In Re Will of Bateman

The intestate, Wilson H. Bateman, died in 1886, leaving a last will and testament dated 21 June, 1886, which was duly probated 8 October of the same year, and one of the devisees qualified as administrator. Caveat to this will was filed 17 December, 1912, more than twenty1six [twenty-six] years after the probate of the will.

The caveator, Mary Patrick, at the time of the death of her brother, the testator, Wilson H. Bateman, was living within 2 1/2 miles of him in the same county, and continued to live there from the death of the testator to the present time, except two years when she lived in the adjoining county of Pasquotank. She knew of the probate of the will and the qualification of the administrator; that the devisees had taken possession of the property devised, and that they and those who claim under them have remained in such possession up to the present time.

It also appears from the record that almost every one of the other heirs of the testator who would have shared with the caveator and the devisees in the will as tenants in common, if there had been no will, were residents of Tyrrell County and knew of the execution and probate of the same.

The caveator, though a married woman at the death of her brother, has been a widow since 1907, and this caveat was filed in 1912. The record also shows that the devisees named in the will have sold to third persons for value much of the property devised to them, and these in turn have sold to others, who are the present owners and who have acquired the property for valuable consideration. No effort was made to set aside this will by the caveator till the filing of this caveat.

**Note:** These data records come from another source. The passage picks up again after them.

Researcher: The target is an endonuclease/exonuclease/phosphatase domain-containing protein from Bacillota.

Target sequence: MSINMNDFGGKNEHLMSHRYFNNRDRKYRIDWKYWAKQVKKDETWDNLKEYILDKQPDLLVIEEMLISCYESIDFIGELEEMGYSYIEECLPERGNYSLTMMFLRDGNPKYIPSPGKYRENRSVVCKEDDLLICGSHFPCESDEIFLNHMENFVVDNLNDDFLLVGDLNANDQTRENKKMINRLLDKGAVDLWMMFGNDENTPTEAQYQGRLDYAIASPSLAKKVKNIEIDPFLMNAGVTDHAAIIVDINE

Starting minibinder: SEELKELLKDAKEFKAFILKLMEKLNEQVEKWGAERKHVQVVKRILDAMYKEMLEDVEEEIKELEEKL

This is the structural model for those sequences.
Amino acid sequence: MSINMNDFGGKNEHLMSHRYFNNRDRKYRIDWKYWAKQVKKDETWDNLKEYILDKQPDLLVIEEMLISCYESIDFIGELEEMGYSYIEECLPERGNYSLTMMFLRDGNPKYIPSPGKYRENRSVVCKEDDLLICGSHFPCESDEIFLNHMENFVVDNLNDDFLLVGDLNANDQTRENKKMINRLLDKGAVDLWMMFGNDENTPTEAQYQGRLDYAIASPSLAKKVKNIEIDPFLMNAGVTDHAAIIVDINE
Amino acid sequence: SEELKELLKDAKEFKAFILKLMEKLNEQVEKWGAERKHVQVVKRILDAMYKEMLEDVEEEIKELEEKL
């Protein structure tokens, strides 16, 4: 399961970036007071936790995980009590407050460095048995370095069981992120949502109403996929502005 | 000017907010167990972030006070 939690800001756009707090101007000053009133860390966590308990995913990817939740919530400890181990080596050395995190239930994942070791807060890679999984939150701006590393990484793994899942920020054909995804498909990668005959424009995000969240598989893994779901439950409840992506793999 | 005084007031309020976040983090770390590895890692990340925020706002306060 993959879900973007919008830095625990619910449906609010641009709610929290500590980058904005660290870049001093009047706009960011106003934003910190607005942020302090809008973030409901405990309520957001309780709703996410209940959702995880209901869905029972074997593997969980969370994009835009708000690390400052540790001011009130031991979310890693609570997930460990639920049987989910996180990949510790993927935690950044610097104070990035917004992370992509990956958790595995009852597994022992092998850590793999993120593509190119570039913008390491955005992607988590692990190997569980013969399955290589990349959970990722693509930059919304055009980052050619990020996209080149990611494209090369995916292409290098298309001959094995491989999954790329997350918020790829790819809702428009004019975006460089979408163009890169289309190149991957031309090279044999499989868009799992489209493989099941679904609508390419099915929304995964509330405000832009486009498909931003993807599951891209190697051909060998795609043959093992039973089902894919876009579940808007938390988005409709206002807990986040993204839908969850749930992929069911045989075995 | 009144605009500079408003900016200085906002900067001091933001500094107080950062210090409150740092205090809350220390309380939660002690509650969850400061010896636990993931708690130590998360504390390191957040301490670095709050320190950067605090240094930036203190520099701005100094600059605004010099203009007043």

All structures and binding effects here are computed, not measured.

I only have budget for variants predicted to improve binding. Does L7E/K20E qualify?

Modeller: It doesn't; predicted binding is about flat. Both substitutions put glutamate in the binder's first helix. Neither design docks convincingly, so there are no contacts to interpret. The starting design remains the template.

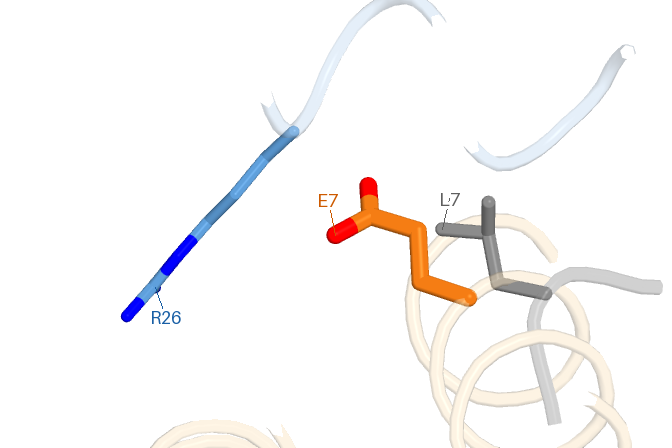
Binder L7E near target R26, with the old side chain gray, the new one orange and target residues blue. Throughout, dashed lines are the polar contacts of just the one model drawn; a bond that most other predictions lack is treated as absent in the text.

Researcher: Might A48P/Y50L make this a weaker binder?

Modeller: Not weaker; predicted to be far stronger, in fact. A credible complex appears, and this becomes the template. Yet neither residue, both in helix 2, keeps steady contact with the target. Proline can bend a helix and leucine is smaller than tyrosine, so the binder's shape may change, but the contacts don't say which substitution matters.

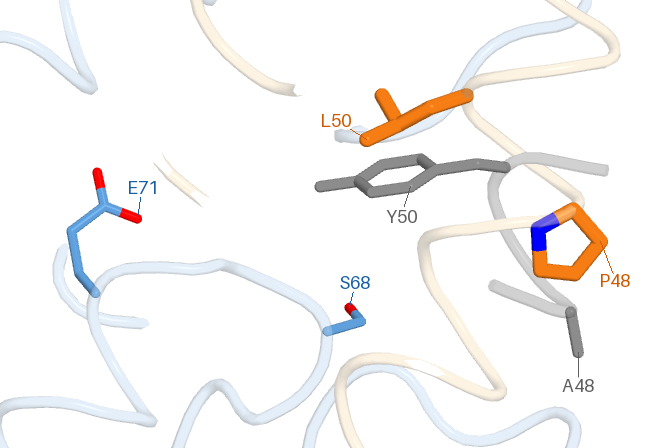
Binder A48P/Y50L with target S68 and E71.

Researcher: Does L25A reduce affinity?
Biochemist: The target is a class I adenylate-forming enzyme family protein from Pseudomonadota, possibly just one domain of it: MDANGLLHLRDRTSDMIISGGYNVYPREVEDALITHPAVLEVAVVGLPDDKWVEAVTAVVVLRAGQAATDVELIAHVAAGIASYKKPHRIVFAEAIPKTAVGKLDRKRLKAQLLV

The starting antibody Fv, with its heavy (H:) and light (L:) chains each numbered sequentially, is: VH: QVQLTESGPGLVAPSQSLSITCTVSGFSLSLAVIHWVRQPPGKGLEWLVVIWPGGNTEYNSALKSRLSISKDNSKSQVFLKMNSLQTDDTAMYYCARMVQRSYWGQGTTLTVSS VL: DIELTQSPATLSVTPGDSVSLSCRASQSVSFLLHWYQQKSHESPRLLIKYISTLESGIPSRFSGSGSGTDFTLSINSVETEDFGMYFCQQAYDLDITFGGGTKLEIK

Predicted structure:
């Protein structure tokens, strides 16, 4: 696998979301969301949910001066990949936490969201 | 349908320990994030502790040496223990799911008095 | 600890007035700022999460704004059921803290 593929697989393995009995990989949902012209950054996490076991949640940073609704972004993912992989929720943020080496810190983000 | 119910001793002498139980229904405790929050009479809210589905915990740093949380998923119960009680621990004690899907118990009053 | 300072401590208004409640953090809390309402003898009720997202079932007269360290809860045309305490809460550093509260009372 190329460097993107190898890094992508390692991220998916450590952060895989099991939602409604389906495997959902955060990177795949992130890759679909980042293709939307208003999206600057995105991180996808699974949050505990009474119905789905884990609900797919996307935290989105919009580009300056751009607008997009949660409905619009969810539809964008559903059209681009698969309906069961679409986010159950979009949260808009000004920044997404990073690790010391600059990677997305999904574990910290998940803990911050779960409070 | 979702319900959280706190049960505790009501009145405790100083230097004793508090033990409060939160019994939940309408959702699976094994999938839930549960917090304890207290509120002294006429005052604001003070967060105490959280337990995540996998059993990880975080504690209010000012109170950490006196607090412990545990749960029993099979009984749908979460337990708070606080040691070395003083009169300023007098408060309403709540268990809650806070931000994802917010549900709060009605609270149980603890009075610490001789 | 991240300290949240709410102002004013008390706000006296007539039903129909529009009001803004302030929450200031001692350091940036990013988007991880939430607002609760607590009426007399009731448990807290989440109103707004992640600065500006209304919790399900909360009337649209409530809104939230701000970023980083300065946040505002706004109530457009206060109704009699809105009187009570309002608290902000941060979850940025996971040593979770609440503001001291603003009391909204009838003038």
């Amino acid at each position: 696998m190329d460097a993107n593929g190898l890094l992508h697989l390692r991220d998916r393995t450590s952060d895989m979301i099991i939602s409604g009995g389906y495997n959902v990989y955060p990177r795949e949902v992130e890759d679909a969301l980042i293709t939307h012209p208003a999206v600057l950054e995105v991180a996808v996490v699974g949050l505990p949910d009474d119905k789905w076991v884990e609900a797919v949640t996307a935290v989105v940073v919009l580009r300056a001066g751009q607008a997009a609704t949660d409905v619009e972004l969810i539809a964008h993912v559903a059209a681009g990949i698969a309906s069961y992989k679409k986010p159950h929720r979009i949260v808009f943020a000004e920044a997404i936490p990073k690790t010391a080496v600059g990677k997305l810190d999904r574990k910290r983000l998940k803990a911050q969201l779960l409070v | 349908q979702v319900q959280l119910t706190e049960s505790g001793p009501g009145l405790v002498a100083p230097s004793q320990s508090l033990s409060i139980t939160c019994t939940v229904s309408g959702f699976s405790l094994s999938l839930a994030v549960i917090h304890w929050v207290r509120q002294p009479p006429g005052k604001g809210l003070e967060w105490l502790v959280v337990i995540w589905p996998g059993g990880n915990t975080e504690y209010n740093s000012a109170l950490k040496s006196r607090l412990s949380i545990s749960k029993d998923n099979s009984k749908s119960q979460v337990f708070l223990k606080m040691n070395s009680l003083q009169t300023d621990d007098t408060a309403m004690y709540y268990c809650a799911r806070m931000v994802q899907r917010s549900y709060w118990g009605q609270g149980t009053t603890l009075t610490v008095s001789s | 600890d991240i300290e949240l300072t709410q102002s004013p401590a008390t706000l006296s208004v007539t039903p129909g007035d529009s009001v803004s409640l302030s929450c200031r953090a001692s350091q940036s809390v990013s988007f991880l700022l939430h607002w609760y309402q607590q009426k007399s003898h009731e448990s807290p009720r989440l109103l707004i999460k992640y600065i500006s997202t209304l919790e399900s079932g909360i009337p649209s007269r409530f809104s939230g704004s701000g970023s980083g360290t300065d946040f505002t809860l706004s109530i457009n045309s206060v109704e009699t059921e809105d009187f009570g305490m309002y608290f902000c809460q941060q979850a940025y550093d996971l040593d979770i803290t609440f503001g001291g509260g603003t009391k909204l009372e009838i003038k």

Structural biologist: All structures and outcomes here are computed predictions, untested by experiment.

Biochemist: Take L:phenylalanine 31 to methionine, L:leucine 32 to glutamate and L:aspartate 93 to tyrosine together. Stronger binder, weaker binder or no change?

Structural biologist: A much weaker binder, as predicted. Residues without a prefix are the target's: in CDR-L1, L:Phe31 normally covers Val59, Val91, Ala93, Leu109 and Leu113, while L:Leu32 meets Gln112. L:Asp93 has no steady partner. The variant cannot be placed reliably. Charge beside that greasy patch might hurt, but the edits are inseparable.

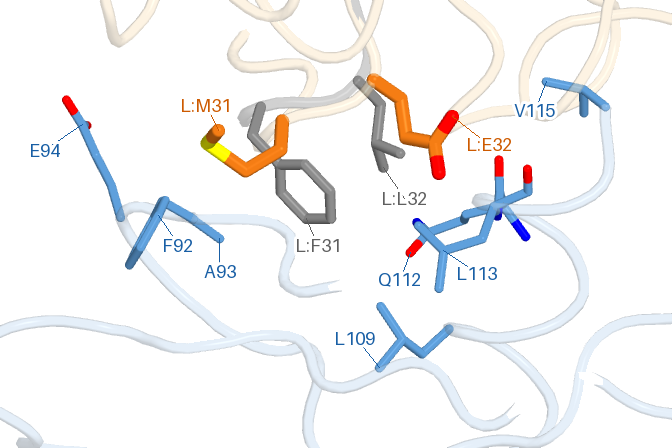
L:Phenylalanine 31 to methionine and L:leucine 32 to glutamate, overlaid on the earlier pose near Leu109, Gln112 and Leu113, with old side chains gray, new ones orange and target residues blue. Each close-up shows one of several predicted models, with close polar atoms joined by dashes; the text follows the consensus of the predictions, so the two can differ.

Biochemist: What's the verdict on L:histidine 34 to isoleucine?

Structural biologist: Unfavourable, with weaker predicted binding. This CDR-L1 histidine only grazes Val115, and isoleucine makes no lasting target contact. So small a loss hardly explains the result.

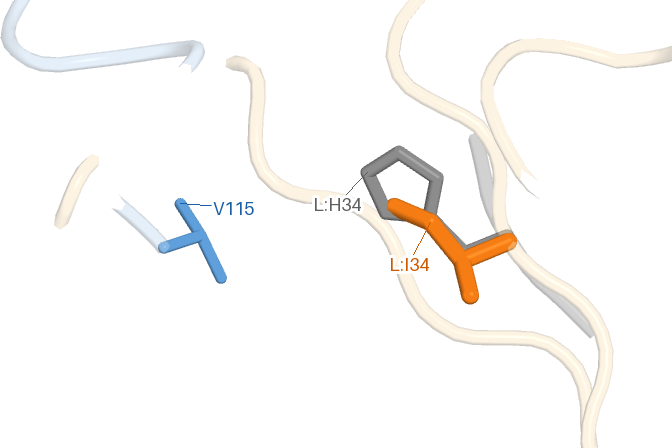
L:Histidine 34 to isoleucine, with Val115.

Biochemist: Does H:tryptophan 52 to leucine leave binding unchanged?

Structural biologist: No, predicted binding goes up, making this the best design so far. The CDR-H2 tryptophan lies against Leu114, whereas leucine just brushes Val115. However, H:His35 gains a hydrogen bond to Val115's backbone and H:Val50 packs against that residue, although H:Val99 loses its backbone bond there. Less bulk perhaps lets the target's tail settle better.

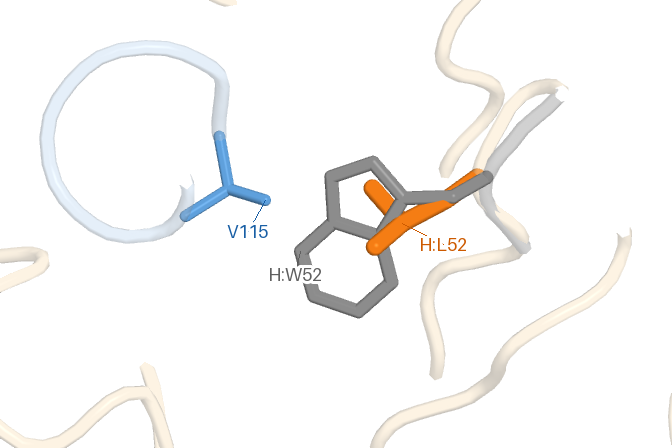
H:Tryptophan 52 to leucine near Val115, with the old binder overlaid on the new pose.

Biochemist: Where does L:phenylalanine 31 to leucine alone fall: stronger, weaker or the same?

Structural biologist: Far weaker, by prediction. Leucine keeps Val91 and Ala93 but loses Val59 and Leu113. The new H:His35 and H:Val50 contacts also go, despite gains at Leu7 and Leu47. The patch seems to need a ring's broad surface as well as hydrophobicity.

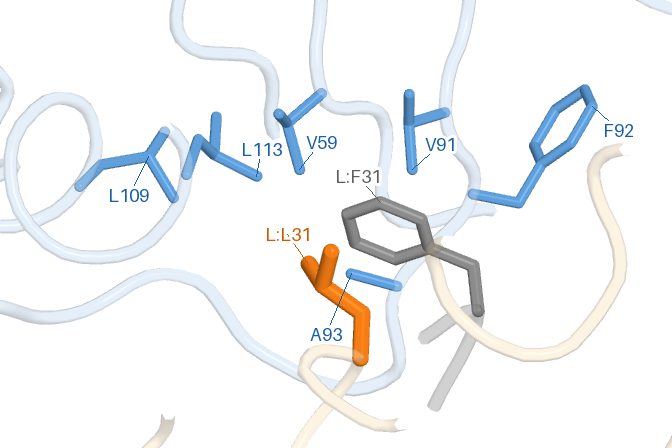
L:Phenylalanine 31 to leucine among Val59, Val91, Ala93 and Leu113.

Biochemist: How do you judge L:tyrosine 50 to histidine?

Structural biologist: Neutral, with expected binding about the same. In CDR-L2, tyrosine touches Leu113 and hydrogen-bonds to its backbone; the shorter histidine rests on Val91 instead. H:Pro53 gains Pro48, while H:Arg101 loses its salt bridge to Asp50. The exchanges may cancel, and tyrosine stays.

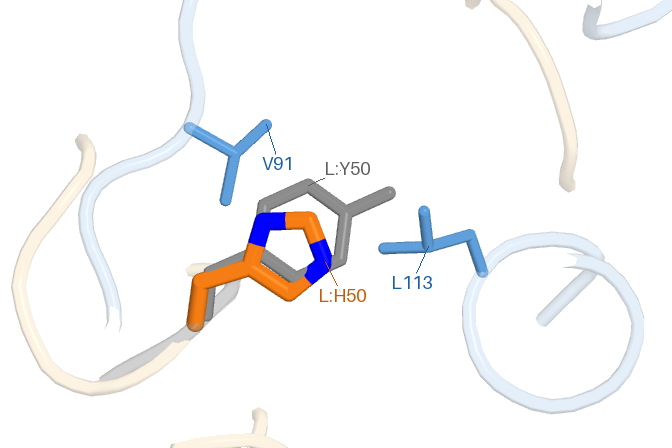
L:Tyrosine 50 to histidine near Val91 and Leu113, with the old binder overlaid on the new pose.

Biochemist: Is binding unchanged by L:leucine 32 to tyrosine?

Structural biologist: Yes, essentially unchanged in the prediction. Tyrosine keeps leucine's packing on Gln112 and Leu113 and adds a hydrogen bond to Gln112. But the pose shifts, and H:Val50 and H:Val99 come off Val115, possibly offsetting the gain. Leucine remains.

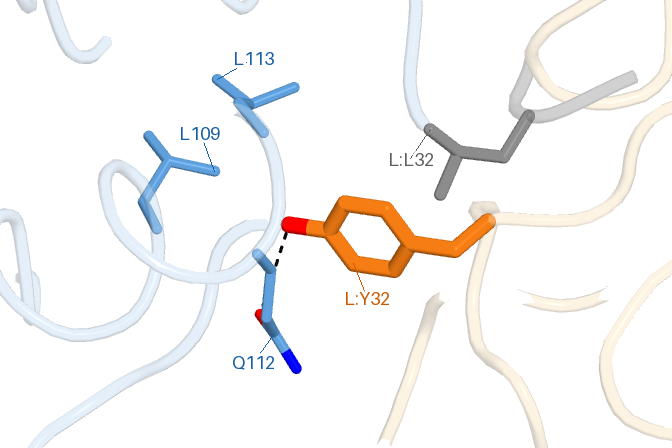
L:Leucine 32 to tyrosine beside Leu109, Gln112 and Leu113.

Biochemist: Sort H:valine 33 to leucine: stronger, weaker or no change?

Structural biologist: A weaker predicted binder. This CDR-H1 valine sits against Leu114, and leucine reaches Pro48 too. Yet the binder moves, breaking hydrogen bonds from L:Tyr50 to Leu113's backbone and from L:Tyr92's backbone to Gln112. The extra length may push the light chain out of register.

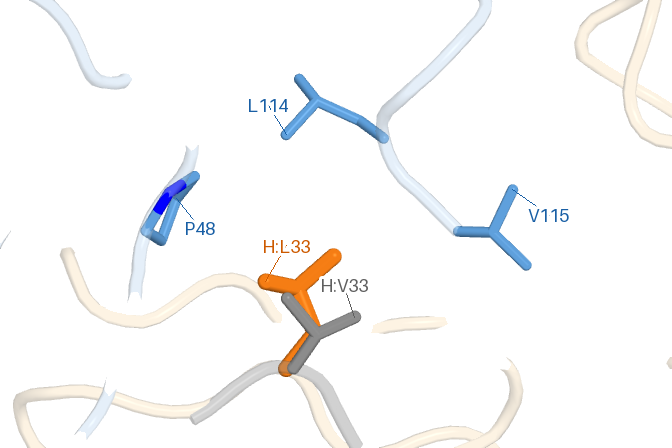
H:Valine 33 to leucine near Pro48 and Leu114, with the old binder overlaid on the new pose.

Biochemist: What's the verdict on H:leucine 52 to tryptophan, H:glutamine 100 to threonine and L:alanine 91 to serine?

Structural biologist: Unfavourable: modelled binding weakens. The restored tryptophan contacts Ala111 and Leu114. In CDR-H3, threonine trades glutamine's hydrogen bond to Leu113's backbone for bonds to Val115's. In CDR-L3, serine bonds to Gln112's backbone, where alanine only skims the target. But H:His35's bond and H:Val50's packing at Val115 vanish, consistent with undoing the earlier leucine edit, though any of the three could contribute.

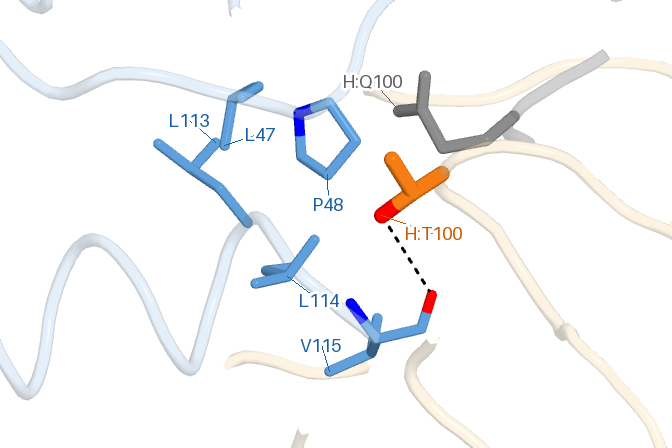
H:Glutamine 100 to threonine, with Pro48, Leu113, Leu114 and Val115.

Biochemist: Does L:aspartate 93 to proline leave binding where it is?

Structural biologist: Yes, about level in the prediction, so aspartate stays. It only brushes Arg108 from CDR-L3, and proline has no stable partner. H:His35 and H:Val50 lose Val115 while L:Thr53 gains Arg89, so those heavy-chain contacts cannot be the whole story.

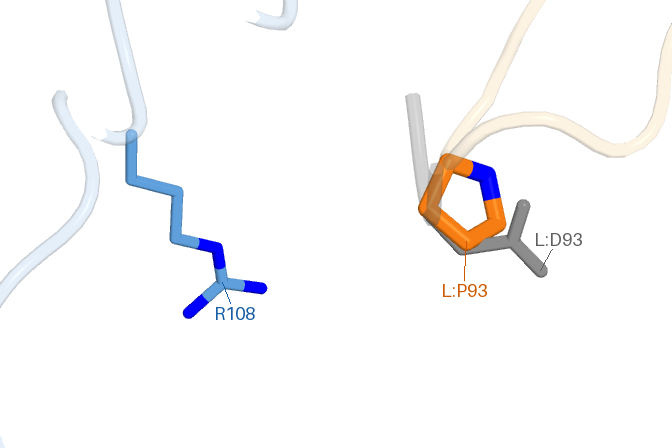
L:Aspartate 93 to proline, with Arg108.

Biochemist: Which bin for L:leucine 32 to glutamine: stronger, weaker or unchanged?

In re Beauchamp's Will, 146 N.C. 254, the Court held that the caveat under similar circumstances to these was barred by the laches, and In reDupree's Will, 163 N.C. 256, acquiescence and unreasonable delay for twenty-three years — a shorter period than in this case — were held to bar the caveat attempted to be filed. We can add nothing to what has been said in those two cases, which are exactly in point. *Page 301

The Court called attention in those cases to the fact that until the act of 1907, ch. 862, now Pell's Revisal, 3135, there was no statute of limitations, and that the caveat was barred by reason of the laches. Though the caveator was a married woman, she was authorized to bring an action by Revisal, 408 (1), and therefore is liable for her laches, though by some strange oversight the statute of limitations as to married women was not repealed until chapter 78, Laws 1899. Even under the seven years statute of limitations of 1907, Pell's Revisal, 3135, (236) the plaintiff would have been required to bring an action or file a caveat within three years after becoming discovert, which she did in 1907. In re Will of Lloyd, 161 N.C. 557.

The judgment dismissing the action is

Affirmed.

Cited: Pritchard v. Williams, 175 N.C. 331; In re Will of Witherington,186 N.C. 153; Mills v. Mills, 195 N.C. 599.